= WWDX (New Jersey) =

Radio station in Paterson, New Jersey (1947–1949)

WWDX was a short-lived commercial FM radio station in Paterson, New Jersey, which operated from late 1947 until January 9, 1949. During this time station licensees were not allowed to have more than one FM station in a given community, so WWDX was shut down after its owners made arrangements to purchase a more powerful station, WNNJ, also located in Paterson.

==History==

WWDX was owned by the Passaic Herald-News, which was controlled by the Dow H. Drukker family. The station, assigned to 107.1 MHz, began test broadcasts in mid-December 1947 from a temporary studio located at its Garret Mountain transmitter site.

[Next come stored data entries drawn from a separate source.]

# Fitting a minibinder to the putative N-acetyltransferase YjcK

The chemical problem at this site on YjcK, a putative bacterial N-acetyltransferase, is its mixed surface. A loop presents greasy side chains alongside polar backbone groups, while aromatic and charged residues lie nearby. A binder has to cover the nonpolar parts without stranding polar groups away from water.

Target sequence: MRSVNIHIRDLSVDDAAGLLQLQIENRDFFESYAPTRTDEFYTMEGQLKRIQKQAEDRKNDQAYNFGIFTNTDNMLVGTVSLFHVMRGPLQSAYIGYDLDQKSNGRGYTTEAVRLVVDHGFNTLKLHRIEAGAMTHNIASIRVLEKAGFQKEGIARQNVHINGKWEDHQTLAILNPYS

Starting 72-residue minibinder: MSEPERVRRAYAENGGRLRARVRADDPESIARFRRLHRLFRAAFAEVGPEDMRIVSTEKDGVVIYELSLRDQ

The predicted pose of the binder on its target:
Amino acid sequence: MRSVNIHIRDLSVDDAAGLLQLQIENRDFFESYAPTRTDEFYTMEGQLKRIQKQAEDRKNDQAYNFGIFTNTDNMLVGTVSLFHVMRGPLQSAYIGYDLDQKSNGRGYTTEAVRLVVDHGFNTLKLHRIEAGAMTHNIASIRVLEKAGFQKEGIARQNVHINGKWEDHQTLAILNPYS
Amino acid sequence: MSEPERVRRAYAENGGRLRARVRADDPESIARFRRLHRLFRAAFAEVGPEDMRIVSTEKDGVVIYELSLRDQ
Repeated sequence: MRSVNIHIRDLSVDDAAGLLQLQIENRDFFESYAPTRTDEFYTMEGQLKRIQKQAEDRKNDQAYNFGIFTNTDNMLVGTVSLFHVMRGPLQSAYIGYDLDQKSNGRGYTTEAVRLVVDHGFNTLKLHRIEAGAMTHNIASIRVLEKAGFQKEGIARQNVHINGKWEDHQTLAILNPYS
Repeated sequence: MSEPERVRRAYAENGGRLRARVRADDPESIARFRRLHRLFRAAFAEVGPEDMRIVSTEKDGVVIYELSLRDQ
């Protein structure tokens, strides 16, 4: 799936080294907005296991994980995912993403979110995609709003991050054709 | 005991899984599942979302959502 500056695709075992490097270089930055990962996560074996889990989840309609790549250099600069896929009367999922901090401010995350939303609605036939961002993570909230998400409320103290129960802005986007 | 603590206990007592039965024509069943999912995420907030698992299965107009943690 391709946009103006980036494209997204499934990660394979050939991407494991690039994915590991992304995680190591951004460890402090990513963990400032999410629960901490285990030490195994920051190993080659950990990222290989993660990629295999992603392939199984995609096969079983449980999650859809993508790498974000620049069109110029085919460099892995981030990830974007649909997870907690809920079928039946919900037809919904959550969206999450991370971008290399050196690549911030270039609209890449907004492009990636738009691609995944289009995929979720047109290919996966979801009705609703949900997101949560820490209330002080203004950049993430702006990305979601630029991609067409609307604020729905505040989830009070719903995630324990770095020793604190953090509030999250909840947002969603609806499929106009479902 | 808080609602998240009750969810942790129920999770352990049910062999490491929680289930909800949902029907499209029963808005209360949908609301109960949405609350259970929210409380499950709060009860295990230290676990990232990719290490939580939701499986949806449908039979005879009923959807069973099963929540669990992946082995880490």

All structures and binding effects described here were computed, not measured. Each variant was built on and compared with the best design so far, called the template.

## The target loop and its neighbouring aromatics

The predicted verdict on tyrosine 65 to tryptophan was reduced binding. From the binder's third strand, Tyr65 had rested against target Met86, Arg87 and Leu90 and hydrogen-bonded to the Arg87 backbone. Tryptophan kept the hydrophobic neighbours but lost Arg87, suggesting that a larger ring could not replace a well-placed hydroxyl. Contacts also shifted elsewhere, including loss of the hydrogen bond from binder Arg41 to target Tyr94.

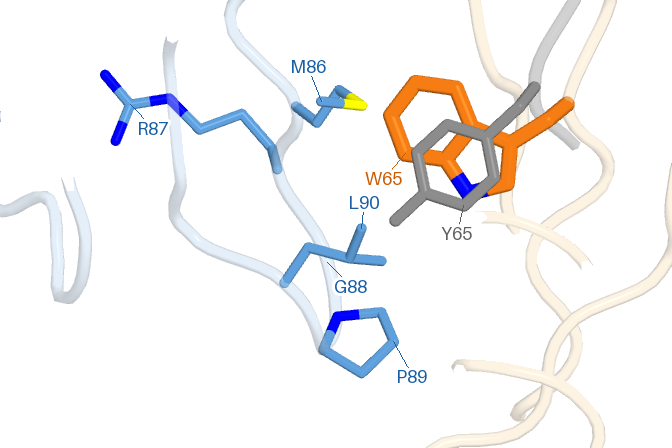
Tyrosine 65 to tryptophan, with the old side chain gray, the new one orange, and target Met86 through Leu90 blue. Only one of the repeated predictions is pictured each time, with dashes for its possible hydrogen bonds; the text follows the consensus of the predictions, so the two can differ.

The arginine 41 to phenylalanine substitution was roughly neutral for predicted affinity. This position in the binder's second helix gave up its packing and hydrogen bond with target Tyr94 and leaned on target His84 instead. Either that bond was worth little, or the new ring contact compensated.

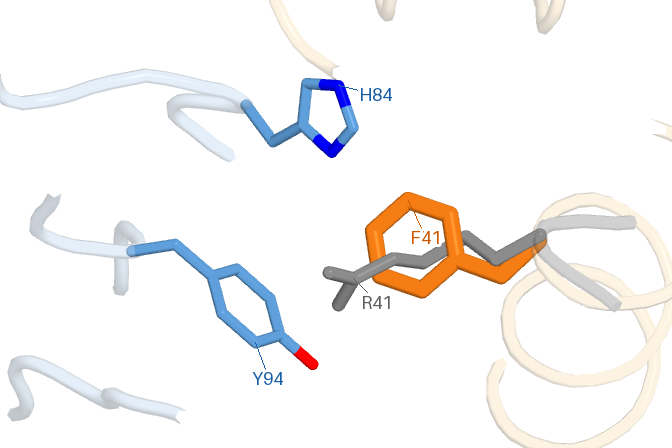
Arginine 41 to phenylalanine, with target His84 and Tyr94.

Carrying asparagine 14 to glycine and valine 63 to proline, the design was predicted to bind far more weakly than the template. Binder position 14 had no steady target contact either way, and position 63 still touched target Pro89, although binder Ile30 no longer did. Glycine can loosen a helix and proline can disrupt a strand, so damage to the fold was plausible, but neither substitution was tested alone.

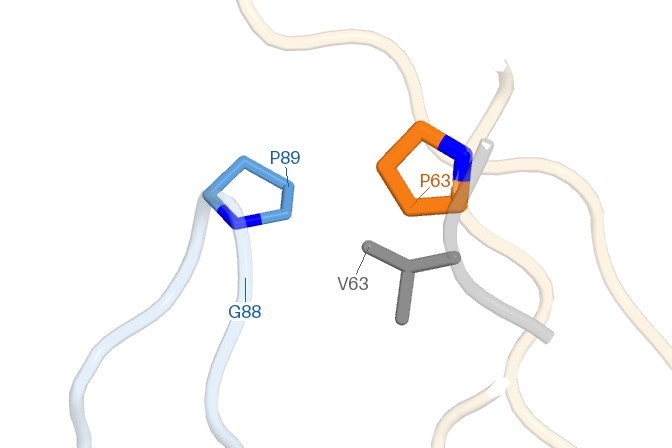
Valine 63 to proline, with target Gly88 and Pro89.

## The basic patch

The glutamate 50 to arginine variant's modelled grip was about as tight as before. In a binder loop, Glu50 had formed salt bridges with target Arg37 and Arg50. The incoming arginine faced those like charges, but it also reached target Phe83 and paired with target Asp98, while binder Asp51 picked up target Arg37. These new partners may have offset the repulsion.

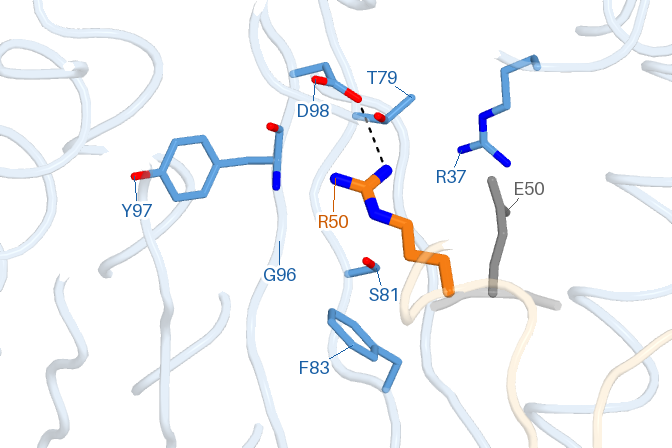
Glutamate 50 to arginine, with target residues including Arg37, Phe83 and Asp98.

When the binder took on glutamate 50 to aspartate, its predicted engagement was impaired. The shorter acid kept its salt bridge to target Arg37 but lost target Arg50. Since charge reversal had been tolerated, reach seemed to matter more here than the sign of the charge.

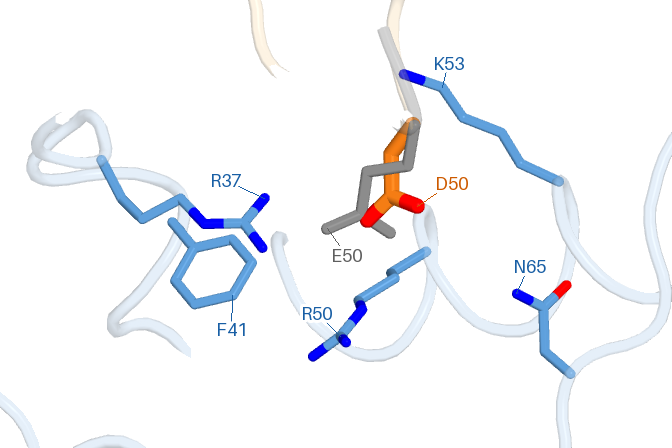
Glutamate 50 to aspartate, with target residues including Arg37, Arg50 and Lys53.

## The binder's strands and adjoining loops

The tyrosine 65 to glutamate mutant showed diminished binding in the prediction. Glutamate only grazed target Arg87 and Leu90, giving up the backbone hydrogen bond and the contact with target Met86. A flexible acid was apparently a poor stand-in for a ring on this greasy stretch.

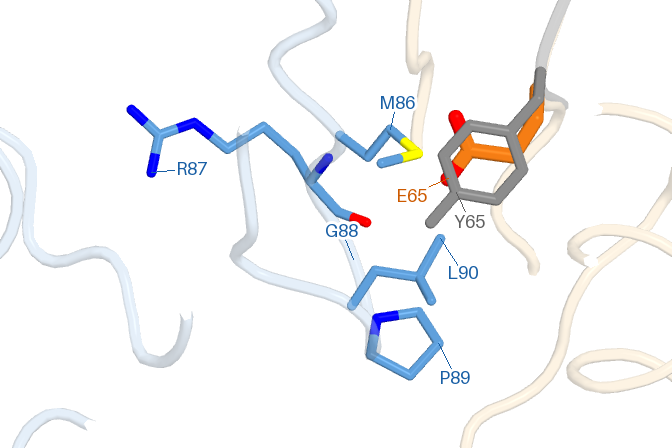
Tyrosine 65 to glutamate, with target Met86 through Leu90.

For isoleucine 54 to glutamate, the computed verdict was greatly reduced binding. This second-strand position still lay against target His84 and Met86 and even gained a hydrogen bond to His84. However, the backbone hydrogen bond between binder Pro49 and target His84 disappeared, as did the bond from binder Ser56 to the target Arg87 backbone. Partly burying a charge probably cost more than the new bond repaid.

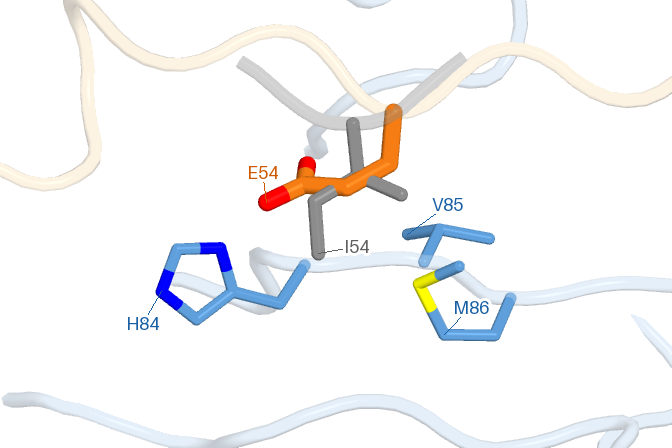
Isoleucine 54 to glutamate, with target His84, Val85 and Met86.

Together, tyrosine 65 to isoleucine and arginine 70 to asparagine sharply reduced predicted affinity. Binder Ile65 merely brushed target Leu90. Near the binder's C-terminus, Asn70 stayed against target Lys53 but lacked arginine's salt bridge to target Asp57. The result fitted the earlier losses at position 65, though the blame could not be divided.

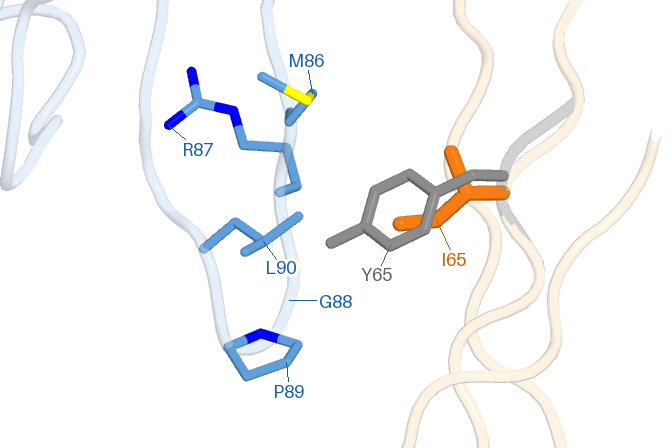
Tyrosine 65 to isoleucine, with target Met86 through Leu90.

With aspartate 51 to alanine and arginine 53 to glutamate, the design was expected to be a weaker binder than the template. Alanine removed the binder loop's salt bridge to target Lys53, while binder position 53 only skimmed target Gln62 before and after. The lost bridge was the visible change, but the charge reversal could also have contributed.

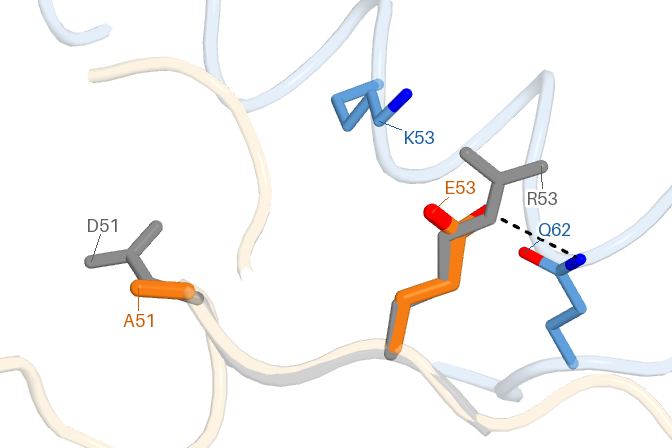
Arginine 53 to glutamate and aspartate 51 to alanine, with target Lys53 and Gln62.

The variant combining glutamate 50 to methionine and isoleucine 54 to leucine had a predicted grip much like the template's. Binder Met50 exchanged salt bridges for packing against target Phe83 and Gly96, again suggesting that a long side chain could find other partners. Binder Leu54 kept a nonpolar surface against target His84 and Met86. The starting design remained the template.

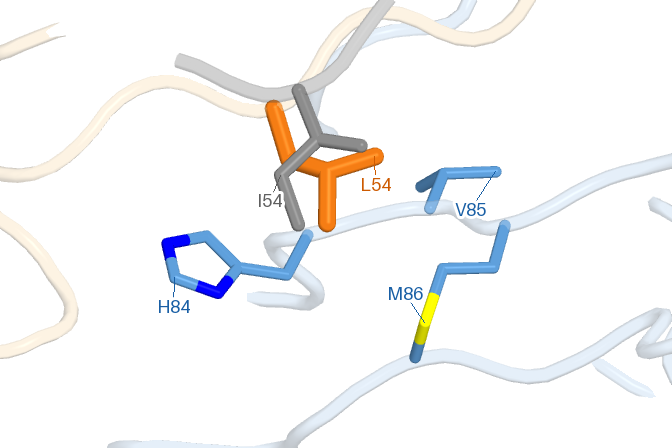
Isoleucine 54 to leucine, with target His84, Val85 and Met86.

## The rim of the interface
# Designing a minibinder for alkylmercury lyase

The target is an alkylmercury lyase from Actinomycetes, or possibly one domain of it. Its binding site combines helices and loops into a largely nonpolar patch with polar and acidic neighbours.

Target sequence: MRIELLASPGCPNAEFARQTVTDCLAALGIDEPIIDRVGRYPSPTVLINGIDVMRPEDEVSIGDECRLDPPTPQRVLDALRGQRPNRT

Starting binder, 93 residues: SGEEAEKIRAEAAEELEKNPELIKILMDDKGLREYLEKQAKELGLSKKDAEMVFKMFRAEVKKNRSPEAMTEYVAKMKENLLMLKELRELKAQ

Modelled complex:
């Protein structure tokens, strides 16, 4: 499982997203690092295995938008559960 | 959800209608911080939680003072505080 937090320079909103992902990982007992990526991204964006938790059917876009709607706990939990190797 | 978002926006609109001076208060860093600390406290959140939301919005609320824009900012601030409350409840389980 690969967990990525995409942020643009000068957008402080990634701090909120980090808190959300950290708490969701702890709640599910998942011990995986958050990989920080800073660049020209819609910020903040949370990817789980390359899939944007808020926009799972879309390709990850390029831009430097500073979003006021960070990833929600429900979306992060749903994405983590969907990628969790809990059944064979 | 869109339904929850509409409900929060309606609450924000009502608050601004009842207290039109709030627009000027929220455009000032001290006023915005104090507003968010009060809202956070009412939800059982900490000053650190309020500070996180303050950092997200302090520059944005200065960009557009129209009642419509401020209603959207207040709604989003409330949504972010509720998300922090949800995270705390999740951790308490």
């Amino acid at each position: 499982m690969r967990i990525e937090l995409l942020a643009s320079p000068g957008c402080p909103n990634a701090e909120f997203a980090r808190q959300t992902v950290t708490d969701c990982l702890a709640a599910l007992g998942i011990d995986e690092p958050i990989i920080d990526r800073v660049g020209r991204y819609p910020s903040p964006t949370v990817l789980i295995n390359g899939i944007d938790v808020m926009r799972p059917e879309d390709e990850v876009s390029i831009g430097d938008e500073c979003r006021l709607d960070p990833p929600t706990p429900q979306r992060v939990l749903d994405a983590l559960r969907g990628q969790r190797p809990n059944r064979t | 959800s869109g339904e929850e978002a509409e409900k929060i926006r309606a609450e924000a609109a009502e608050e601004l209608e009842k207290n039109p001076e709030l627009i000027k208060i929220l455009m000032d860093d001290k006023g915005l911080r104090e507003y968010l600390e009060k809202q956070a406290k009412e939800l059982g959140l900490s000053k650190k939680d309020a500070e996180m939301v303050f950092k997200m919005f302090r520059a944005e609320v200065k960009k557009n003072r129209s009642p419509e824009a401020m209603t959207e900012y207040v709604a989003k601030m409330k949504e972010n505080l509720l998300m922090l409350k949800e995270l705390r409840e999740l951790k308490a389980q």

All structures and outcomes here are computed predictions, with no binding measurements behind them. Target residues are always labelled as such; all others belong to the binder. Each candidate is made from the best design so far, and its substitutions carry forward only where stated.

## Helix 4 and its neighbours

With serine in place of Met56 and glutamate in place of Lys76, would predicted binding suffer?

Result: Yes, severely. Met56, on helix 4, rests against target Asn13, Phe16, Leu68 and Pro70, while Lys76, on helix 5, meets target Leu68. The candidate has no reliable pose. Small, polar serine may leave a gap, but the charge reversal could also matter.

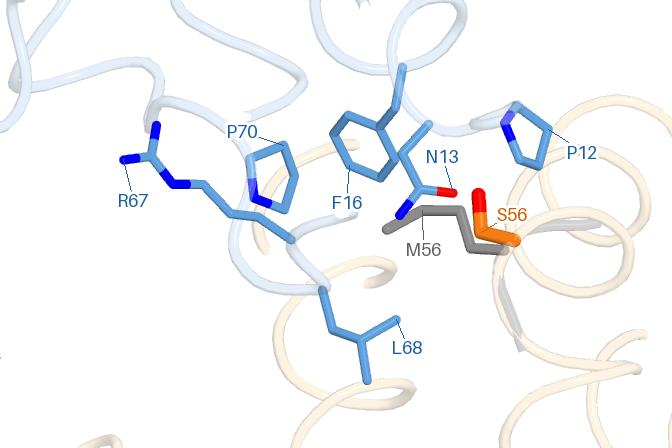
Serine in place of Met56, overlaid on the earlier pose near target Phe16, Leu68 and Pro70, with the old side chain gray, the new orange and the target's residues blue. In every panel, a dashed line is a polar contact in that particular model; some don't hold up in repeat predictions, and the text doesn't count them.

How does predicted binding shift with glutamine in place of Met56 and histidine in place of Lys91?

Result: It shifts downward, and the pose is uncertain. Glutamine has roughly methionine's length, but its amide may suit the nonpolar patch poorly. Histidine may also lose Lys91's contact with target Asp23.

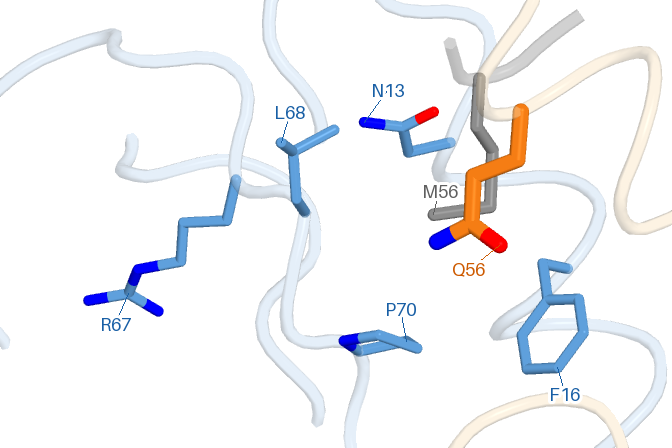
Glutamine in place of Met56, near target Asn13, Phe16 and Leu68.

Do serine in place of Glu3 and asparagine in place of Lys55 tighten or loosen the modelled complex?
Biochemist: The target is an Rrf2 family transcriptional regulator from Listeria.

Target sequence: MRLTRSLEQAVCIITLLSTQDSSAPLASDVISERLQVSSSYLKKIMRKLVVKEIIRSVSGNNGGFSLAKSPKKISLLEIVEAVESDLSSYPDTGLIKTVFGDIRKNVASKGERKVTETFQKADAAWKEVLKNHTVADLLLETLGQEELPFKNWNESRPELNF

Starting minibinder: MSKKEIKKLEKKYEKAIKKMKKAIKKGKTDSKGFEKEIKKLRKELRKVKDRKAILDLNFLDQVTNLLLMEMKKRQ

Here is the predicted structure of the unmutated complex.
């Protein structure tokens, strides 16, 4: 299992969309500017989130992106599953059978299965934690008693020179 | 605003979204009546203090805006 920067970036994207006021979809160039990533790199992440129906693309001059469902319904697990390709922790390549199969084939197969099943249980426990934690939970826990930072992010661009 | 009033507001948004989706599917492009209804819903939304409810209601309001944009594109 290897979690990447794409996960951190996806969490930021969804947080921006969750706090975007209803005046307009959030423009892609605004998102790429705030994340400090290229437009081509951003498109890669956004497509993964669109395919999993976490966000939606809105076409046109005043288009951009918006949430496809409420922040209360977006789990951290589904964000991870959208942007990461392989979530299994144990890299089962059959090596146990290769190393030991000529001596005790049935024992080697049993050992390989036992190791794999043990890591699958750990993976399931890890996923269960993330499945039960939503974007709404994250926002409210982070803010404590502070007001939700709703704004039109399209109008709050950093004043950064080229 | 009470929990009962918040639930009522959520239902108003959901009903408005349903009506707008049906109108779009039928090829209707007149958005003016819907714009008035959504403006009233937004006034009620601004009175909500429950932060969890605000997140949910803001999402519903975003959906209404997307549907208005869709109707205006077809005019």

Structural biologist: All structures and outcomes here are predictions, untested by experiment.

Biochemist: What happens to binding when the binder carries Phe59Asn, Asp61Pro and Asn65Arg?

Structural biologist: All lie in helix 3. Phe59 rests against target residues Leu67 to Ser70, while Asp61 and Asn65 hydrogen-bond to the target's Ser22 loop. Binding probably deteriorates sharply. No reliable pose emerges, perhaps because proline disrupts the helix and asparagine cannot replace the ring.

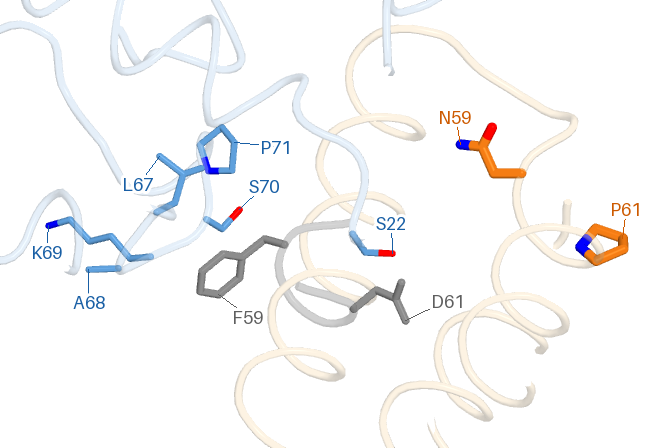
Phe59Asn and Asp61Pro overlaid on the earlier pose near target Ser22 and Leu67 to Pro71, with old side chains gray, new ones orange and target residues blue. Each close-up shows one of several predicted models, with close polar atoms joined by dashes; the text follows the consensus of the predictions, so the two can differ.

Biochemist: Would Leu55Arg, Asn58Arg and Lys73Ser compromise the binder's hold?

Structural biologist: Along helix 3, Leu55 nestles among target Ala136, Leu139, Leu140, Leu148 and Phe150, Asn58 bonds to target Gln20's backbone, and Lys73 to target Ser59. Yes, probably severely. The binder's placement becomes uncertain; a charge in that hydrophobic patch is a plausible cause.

In mid-1948 the newspaper purchased a 90 percent interest in AM station WPAT, which also held a construction permit for a Class B FM station, WNNJ, on 103.5 MHz. This sale was approved by the Federal Communications Commission (FCC) in December 1948. At this time FCC regulations did not permit licensees to operate more than one FM station in a given community. WWDX was only authorized to transmit with 190 watts, while WNNJ was authorized for 8,000 watts. The decision was made to shut down WWDX, which made its final broadcast on January 9, 1949, with station management reporting that the "outstanding program features [of WWDX] will be incorporated into the schedule of WNNJ". WWDX was formally deleted on January 18, 1949, "in fulfillment of condition to grant of purchase by Daily News of WPAT (AM) and WNNJ (FM) Paterson". (Note: WWDX's former 107.1 frequency assignment is now used by WXPK. WNNJ, as WPAT-FM, was deleted in early 1951.)

Notable announcers who worked at WWDX included Bob Clayton and Frank Marth.